#### Raw data ####

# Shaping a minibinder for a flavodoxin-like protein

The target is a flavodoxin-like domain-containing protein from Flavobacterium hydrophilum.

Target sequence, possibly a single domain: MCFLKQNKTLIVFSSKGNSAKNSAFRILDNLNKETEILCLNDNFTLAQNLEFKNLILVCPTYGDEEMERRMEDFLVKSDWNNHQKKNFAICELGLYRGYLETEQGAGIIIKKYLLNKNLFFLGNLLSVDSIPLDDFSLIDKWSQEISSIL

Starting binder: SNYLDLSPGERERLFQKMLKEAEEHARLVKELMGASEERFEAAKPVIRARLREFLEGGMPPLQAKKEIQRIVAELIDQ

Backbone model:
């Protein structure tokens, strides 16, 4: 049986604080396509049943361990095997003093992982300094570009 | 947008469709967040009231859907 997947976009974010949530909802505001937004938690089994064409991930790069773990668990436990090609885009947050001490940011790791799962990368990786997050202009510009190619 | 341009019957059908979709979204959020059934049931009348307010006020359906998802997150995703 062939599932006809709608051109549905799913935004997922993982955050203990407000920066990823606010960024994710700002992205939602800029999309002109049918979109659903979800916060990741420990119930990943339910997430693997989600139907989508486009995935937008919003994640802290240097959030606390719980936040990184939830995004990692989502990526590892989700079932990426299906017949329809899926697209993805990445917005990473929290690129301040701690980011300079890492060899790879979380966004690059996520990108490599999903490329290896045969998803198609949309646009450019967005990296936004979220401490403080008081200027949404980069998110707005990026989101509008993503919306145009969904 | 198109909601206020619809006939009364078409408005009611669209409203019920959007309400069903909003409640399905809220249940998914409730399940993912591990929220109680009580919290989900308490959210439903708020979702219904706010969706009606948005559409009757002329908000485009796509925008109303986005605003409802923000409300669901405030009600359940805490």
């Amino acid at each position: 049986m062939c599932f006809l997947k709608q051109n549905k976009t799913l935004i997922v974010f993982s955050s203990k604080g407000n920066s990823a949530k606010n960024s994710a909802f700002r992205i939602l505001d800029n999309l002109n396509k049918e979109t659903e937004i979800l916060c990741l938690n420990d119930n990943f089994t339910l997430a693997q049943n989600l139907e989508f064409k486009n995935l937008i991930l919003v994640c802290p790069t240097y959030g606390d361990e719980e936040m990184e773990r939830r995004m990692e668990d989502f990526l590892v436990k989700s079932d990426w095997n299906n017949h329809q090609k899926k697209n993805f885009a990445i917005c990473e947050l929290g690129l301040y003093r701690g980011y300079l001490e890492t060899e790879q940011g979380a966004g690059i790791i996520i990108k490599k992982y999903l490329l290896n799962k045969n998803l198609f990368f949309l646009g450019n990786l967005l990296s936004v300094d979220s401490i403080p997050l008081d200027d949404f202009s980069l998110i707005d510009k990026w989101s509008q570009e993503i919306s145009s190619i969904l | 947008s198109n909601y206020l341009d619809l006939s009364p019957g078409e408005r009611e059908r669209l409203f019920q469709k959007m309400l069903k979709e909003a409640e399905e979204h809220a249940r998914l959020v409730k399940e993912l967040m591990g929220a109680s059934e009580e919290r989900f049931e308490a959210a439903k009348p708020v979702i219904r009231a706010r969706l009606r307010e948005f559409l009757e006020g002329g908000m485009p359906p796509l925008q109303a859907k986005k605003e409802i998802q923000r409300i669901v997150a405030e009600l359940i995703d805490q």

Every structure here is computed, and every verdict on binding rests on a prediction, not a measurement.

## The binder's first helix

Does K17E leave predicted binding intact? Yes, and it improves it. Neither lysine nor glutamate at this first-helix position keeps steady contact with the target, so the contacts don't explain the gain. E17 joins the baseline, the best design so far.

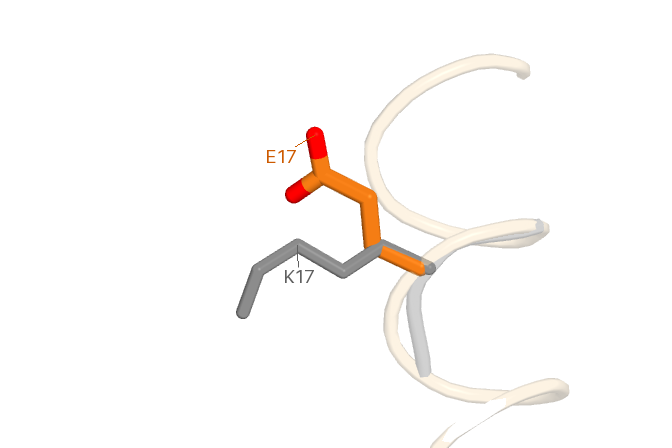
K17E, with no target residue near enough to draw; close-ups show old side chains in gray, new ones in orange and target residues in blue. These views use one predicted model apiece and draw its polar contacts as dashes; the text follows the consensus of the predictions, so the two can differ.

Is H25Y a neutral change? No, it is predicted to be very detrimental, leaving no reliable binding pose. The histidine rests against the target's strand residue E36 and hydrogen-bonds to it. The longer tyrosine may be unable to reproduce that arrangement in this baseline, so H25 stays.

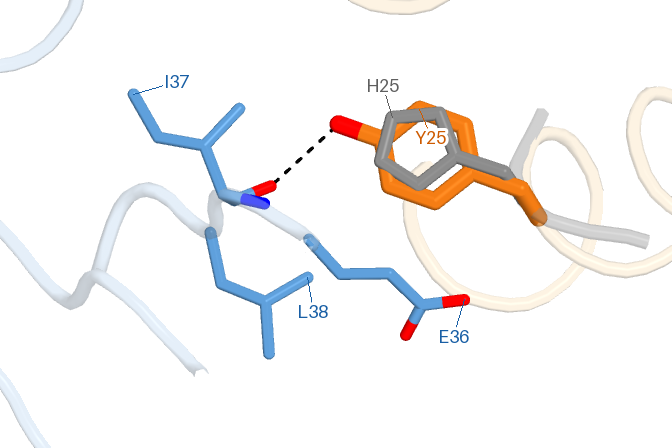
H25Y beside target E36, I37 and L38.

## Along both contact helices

####

■ Assigned task ■
Lines from the top of the data above through the line with "The target is", both ends included: copy them exactly, nothing more.

■ Your solution ■
# Shaping a minibinder for a flavodoxin-like protein

The target is a flavodoxin-like domain-containing protein from Flavobacterium hydrophilum.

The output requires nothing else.